There is no doubt that we live in an area of great talent and ambition. Silicon Valley developers are always applying cutting-edge techniques to solve problems in creative ways. But as good-intentioned as they are, it is difficult for developers to see problems that affect thousands or even millions of people in foreign countries, particularly developing nations. There is tremendous potential in building this bridge between those fundamentally affected by local problems, and the talent and motivation of innovators in the Valley, and we seek to build precisely these cornerstones of a more globally aware world.
What it does
Embr instantiates a phone number that receives messages from people around the world, who are looking for a simple way to share the issues they encounter in their daily lives. These text messages are routed through Twilio API to a k-means classifier, which clusters these messages by primary topic. After these clusters are generated, d3.js is used visualize the prevalence of each request in an intuitive way.
Challenges we ran into
There were pretty significant development challenges in every phase of the project. d3 proved to be a difficult language to deploy on heroku. Twilio's API required the project to be hosted on Heroku, necessitating the switch to Node.js for receiving and processing the http POST request. Although IBM Watson's API for supervised ML was very well structured, we wanted an unsupervised model to accommodate problems suggested outside the scope of our expected ideas. Thus, we needed to implement our own clustering algorithm from scratch.
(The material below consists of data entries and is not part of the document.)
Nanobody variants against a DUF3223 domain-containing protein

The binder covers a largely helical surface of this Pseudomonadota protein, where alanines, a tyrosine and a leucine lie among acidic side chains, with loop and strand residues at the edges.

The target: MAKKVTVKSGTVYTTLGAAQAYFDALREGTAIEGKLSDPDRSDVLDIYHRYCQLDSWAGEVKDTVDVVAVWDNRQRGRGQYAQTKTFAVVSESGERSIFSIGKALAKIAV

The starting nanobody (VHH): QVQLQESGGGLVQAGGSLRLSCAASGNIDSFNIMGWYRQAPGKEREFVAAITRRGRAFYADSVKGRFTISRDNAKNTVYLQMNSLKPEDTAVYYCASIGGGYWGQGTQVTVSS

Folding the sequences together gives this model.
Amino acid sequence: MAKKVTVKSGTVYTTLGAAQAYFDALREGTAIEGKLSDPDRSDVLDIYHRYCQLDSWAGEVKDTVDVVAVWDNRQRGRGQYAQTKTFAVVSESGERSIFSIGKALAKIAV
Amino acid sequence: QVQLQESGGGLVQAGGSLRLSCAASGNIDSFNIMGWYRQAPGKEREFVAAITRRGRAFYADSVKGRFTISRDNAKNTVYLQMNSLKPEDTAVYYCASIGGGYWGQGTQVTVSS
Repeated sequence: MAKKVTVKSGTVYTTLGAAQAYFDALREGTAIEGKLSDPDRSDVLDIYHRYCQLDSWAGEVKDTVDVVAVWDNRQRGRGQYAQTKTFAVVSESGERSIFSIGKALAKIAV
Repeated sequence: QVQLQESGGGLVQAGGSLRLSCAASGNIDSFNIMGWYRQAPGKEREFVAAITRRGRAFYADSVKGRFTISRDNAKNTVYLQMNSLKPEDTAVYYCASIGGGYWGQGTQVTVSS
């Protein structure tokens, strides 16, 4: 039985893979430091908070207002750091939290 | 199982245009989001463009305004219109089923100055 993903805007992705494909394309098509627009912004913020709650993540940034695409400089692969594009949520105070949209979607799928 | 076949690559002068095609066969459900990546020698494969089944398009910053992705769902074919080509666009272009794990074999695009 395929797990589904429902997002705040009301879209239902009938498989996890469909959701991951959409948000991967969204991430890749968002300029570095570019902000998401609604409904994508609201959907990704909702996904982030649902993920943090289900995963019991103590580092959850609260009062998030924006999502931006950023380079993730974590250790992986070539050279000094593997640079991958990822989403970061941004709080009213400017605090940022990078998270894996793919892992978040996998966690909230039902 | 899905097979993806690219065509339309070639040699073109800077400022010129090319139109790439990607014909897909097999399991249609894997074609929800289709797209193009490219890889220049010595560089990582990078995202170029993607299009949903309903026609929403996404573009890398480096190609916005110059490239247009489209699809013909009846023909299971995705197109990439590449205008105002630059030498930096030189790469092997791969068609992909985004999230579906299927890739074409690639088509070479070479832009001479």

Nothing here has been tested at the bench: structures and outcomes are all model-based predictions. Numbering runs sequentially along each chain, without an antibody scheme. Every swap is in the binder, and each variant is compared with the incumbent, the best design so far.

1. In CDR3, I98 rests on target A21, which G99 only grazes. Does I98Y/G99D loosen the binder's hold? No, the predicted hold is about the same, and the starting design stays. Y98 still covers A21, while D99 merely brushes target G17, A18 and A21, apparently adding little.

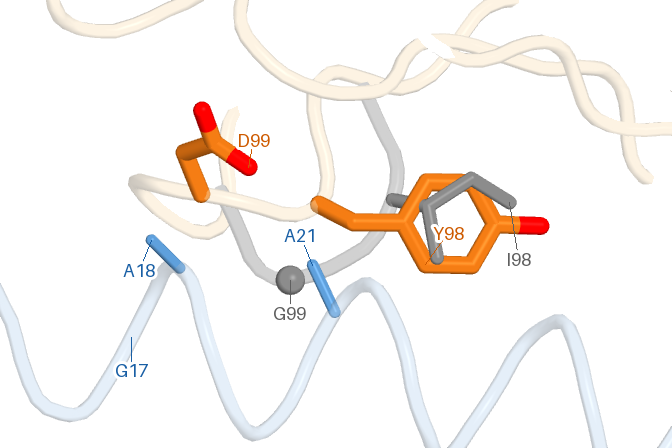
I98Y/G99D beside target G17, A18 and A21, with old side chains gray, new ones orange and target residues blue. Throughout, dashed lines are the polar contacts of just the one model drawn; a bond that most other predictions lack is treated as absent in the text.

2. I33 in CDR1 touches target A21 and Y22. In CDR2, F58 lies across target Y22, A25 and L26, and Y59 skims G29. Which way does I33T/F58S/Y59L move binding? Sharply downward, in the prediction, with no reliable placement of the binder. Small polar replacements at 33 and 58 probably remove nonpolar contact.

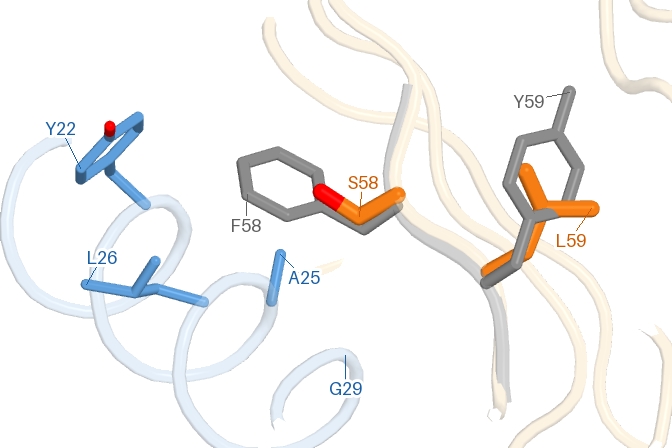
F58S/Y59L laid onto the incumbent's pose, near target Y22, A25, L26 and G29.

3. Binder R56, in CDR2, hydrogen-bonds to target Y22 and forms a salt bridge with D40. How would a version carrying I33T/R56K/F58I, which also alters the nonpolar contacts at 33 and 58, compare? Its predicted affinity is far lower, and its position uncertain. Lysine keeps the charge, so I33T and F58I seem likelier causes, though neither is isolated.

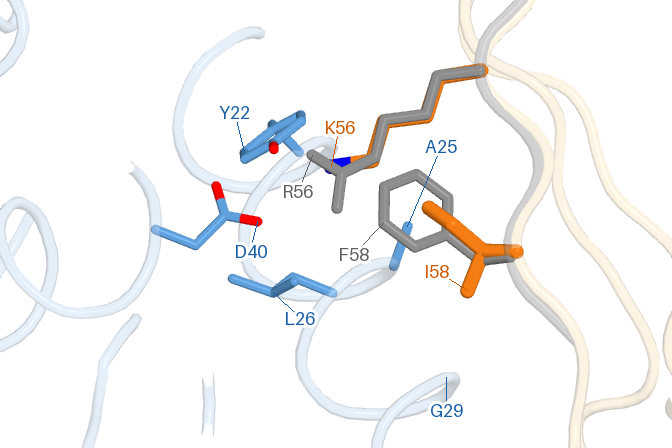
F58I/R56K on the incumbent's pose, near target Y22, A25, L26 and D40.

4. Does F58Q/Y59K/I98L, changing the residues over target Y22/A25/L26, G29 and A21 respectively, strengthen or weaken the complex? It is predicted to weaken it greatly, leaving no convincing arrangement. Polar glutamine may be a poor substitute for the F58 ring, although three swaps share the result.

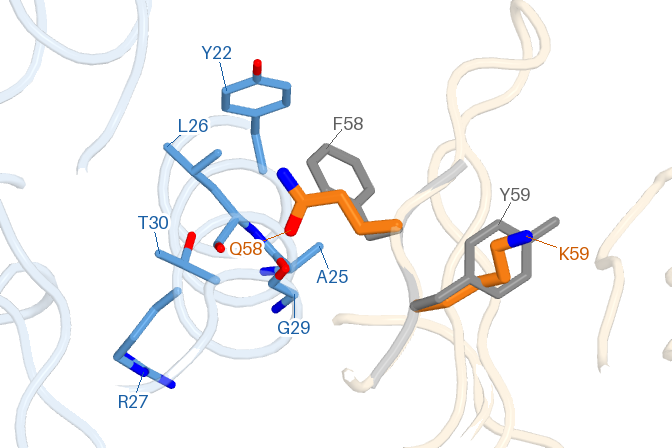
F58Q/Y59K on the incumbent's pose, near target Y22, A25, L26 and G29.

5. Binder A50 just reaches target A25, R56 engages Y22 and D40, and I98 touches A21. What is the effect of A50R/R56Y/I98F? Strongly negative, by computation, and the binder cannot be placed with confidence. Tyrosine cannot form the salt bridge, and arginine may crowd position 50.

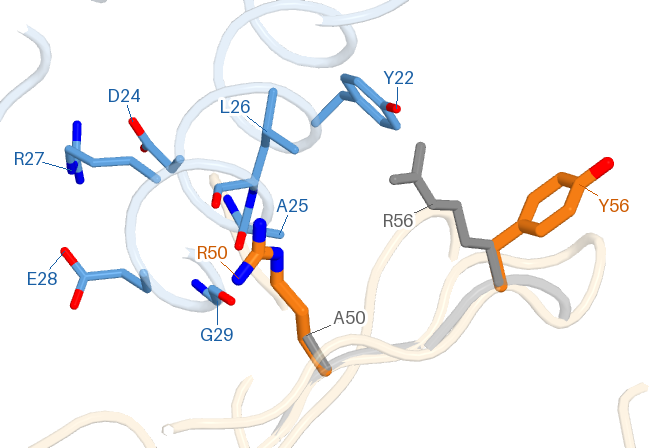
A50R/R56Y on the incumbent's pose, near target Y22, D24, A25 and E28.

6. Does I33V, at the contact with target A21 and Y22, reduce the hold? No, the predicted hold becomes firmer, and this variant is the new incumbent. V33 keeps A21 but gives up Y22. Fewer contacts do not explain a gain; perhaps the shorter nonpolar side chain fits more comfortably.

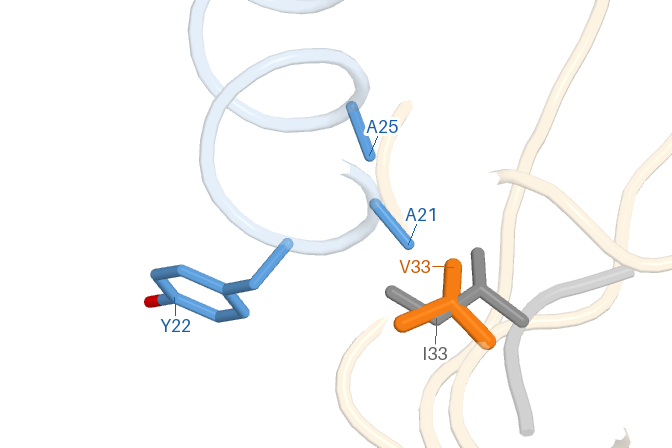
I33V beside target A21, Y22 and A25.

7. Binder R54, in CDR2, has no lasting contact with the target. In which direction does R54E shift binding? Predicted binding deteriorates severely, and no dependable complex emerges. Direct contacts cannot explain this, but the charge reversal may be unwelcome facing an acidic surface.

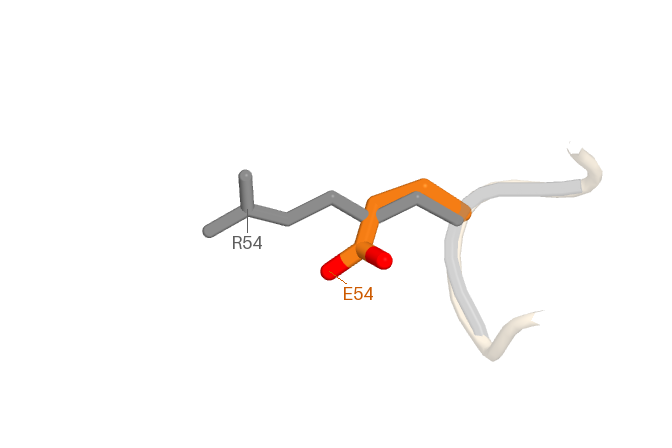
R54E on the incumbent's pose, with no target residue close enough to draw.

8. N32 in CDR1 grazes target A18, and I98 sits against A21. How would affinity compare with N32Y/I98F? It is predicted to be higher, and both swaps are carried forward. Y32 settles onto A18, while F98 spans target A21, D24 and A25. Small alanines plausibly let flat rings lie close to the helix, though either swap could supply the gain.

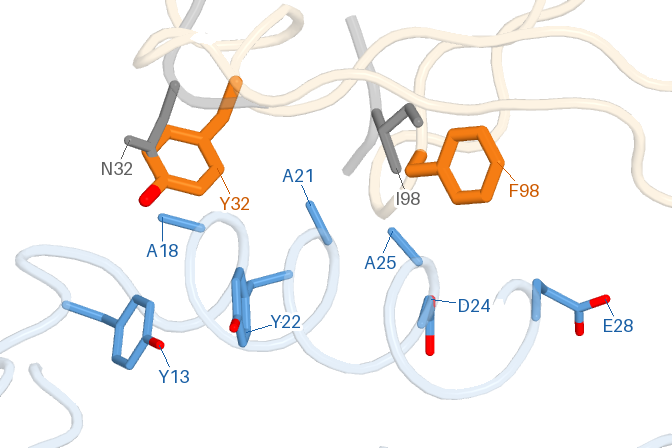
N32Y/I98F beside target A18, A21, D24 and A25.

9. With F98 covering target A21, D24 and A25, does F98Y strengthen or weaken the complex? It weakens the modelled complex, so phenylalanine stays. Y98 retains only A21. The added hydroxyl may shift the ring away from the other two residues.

Accomplishments that we're proud of
We managed to learn about a large number of different frameworks and quickly pick up languages we had no prior experience in.
What we learned
Web development frequently involves a medley of different data structures and frameworks all interacting in tandem, leading to set of dependencies often far more complex than anticipated when starting the project.
What's next for Embr
In the spirit of our original goal, we would further spread the reach of Embr by developing further ways for those in developing nations to interact with our system. We would focus on developing for two other major platforms, WeChat and WhatsApp. We would also perform user surveys on developers in the area to ask them about the types of problems they are most interested in tackling, as well as the means in which we can best inspire them to keep expanding their horizons beyond what is in their collective backyards.